Additionally, Martin explained how biological stress responses influence the aging process. Although chronological age is a measure of chronological time since birth, it is more accurate for the aging process that it depends on cardiovascular activity, metabolic function, how a person's genetic makeup is expressed physically, and other stressors. A person's biological age as measured by markers. Biological aging can occur at different rates in different groups due to different circumstances, conditions and exposures, Martin said.
Based on data from Detroit neighborhoods, Martin and other researchers found that people who live in areas with high levels of social disorder and increased poverty may experience an additional two years or more of aging in their bodies. I discovered that.
overcome stress
Public health researchers and leaders are working to address health inequities, but they also recognize that the work itself can be a stressful workload.

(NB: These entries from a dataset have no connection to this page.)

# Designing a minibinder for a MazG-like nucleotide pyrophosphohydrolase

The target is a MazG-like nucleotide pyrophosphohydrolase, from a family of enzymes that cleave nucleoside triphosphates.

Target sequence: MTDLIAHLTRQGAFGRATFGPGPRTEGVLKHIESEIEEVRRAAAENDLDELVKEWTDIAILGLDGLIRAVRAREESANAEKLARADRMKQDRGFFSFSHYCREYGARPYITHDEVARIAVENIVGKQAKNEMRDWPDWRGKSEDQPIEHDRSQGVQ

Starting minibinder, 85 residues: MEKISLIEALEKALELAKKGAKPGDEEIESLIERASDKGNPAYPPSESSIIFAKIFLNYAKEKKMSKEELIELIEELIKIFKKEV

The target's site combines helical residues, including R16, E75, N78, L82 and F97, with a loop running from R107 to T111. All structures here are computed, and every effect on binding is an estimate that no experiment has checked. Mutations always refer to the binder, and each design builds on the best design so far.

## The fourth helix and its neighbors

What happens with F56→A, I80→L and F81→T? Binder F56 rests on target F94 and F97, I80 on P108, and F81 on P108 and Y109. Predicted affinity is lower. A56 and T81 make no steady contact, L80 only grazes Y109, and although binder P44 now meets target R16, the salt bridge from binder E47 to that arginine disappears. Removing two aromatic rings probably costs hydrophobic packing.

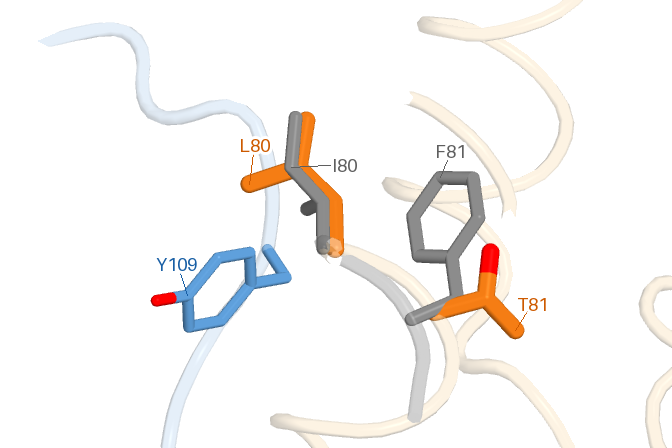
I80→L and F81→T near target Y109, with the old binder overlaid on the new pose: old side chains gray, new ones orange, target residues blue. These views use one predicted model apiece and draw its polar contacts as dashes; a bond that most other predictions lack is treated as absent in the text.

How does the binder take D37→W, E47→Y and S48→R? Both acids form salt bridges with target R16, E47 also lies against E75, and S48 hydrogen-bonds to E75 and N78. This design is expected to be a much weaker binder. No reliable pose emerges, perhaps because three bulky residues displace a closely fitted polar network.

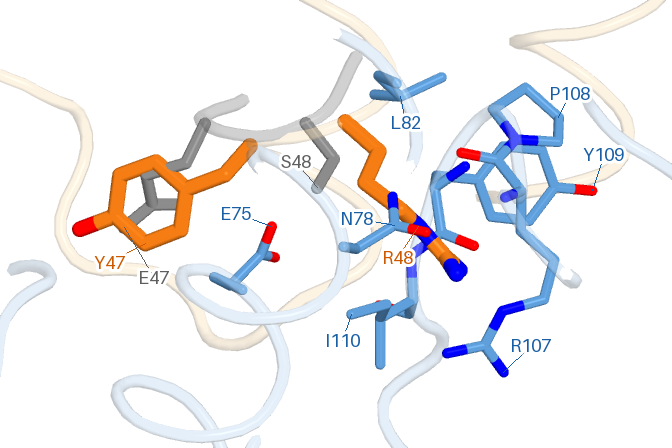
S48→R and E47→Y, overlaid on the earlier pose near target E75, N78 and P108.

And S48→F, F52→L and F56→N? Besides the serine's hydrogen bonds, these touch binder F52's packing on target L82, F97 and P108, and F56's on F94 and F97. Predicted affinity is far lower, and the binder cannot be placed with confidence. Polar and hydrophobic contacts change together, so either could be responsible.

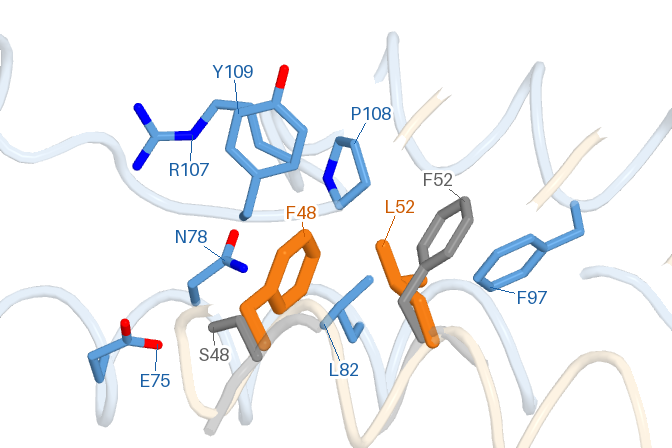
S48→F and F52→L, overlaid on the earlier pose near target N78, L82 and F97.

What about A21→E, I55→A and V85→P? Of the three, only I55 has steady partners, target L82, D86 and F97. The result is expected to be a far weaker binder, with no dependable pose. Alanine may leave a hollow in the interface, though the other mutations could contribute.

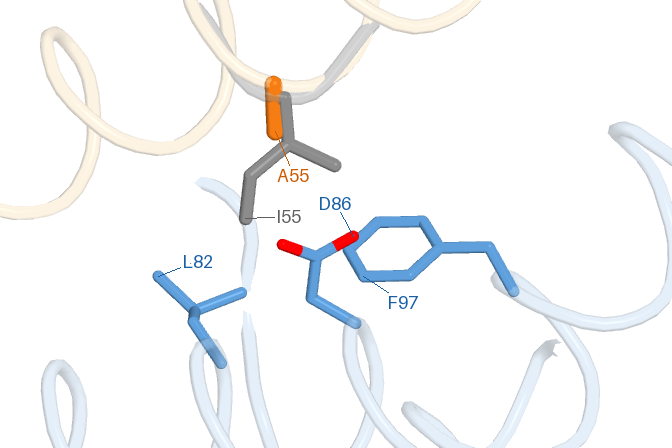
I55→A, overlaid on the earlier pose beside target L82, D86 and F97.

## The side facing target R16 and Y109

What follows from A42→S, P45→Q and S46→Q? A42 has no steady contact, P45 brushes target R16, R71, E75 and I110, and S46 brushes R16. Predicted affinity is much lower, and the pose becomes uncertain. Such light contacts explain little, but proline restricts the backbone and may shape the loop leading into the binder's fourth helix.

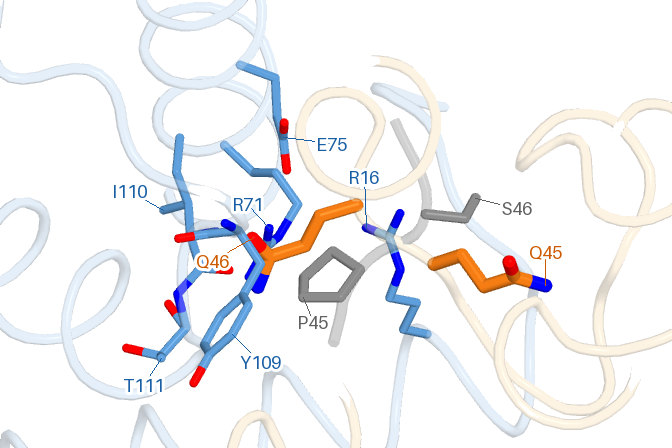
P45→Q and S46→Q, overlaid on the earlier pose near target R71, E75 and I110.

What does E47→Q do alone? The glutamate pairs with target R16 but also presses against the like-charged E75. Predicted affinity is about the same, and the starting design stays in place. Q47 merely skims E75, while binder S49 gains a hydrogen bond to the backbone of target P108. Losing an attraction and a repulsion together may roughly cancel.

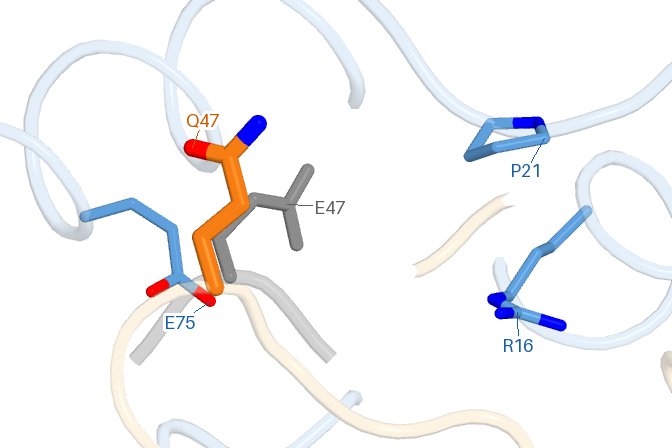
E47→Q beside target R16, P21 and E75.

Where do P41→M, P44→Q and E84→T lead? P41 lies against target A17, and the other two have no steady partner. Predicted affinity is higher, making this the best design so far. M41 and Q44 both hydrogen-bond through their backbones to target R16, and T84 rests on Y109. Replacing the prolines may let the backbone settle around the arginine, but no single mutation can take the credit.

“This job is hard to do,” Martin said. “It's disgusting to realize that organizations and people in power and what's going on to prevent us from doing this work, to discredit our work, to discourage us from doing our work. . I'm tired.
“Sometimes I want to throw up my hands and say, 'Nothing's going to change!' But I know that's not true, because I know that things change and can change. Because we have a history to show for it.”
Walters and Sierra Thomas, the event's lead student organizer, hope the day's conference will give participants an opportunity to self-reflect on the social determinants and stressors of their own health. there was.
“hoping [the conference] As public health workers, we are working hard within public health and within the profession to promote access to the social determinants of health, reduce the negative effects of stress, and collectively build a better future for all of us. Both will spark important conversations about how we can collaborate with others. ” Thomas said.